Starting on New Year's Day, personal exemptions for state income taxes are to increase by $800, which translates into a $41 million local revenue loss statewide by June 30, and $82 million for the 2009 fiscal year.
"That's going to be pretty significant for counties," said Michael Sanderson, legislative director for the Maryland Association of Counties.
Overall, he said, it appears that because of the special session local jurisdictions will lose about $250 million next year, of which $150 million will come in a slowdown in the rate of increases to school funding.
But due to a series of small changes in the legislation, Baltimore's schools will be $11 million better off after the legislative action than under Gov. Martin O'Malley's earlier plan, said Andres Alonso, the system's chief executive officer.
"It's still far short of full Thornton funding," he said, and will force city schools to cut about $33 million from next year's budget. That will all come from administrative, not classroom areas, he said.

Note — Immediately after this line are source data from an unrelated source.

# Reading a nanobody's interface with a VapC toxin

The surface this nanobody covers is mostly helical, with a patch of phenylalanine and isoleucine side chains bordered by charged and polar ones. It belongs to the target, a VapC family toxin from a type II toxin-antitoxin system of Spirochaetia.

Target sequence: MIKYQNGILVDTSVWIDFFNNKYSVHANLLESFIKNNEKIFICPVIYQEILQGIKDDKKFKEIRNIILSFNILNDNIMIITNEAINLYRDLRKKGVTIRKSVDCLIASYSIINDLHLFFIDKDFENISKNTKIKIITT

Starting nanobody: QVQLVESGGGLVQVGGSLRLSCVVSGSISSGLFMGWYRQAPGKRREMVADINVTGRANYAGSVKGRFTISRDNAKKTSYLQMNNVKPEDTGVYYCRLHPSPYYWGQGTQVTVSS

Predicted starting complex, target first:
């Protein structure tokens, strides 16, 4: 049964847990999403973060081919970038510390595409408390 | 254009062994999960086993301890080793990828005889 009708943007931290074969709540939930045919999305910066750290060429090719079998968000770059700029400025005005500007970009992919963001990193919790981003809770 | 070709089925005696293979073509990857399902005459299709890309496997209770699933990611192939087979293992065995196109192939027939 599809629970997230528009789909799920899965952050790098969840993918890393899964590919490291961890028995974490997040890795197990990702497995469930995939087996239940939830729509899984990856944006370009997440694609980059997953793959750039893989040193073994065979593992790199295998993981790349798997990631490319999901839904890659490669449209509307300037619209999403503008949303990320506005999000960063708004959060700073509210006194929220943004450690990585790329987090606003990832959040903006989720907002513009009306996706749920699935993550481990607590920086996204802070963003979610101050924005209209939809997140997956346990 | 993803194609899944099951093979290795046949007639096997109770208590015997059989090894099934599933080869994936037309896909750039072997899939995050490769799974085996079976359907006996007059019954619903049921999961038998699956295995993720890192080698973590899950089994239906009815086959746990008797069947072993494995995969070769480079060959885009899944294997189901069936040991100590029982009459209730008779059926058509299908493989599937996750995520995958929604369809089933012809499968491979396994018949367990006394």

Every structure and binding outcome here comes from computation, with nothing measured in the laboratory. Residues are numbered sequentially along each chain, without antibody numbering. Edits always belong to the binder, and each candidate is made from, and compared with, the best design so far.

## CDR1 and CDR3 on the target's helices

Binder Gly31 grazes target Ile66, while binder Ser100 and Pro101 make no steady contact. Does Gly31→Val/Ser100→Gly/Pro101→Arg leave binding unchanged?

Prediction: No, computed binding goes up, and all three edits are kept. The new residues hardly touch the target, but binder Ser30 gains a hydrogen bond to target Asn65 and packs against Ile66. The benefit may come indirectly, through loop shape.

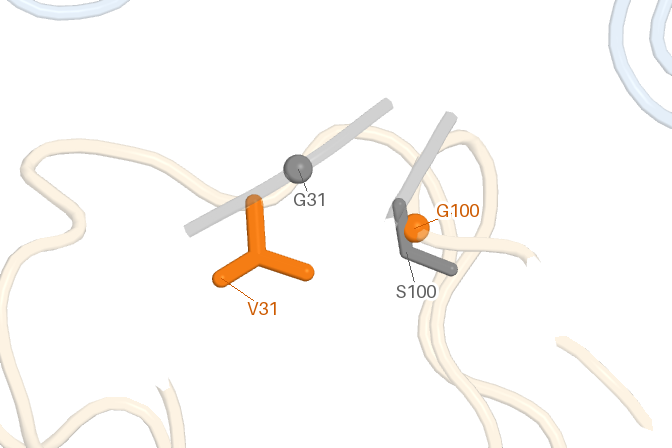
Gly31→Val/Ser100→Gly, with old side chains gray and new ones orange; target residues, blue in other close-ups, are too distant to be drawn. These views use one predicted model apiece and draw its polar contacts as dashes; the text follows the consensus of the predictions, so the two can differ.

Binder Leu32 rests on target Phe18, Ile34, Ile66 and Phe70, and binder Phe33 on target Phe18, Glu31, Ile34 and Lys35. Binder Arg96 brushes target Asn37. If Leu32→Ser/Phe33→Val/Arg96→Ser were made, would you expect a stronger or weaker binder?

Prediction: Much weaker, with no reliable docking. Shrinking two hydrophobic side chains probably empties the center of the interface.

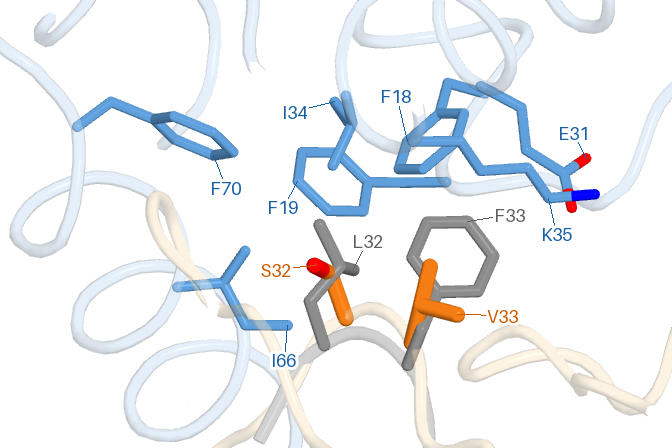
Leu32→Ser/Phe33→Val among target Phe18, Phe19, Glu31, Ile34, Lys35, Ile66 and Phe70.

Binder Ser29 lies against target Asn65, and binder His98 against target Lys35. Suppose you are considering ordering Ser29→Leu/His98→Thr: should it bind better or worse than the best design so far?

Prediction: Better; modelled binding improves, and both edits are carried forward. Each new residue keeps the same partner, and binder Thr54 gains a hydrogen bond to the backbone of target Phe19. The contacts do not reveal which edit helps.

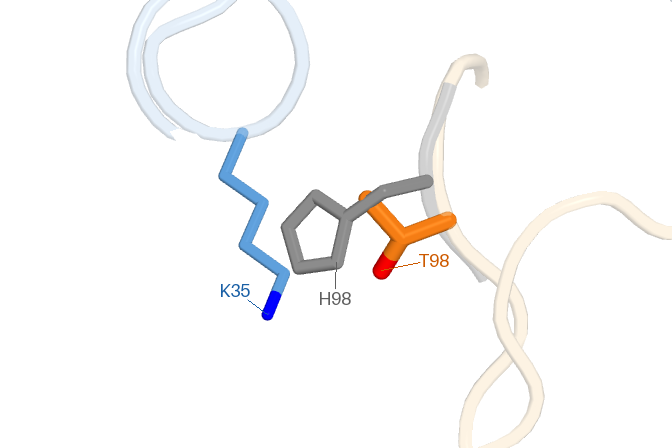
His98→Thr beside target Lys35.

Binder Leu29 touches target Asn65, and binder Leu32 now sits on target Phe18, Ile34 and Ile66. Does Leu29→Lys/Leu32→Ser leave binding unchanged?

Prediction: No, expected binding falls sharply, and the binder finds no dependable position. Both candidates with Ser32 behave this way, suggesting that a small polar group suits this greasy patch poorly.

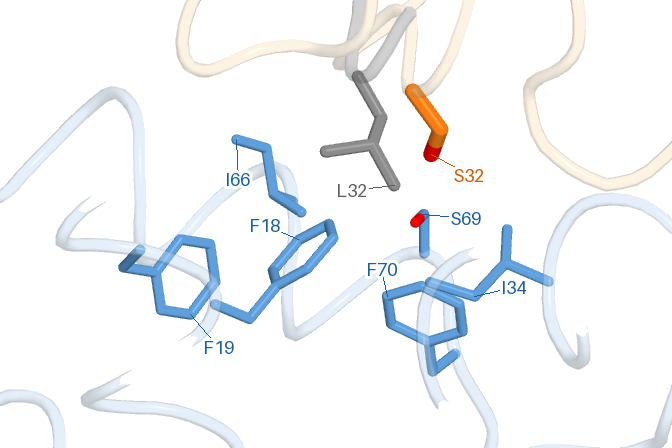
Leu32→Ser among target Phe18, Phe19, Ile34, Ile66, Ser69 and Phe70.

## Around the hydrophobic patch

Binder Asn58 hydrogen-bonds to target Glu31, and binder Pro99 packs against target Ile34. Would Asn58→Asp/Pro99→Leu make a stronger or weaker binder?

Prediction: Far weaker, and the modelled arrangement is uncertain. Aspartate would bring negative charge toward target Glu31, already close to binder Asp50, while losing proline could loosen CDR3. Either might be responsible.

Still, local governments came out ahead on some special session actions, including a measure that will require more transfer taxes to be paid on the sale of commercial properties. In addition, some localities will get impact aid if slots are approved in or near them.
"From our perspective, the legislative proposals dinged local governments more than the governor's plan would have," Sanderson said. If the General Assembly had not acted, however, "we could have seen a doomsday budget" that would have hurt local revenues much more.
By raising the income tax exemption, the state will lower taxable income, which is the basis for calculating the local share of income tax. During the current fiscal year, which ends June 30, that will cost Baltimore City about $4.6 million; Baltimore County $6.1 million; Anne Arundel $3.1 million; Harford nearly $2 million; Howard $1.4 million, and Carroll $1.3 million.
Baltimore County Executive James T. Smith Jr. tried to substitute a tax credit for the higher exemption, said spokesman Don Mohler.
"That would have been more palatable to locals," Mohler said.
Many of the changes to education and transportation funding were complicated, and had local officials hustling to calculate their exact losses late yesterday.
"We're all around the table right now, going through that," said Demaune Millard, Baltimore City's chief lobbyist in Annapolis.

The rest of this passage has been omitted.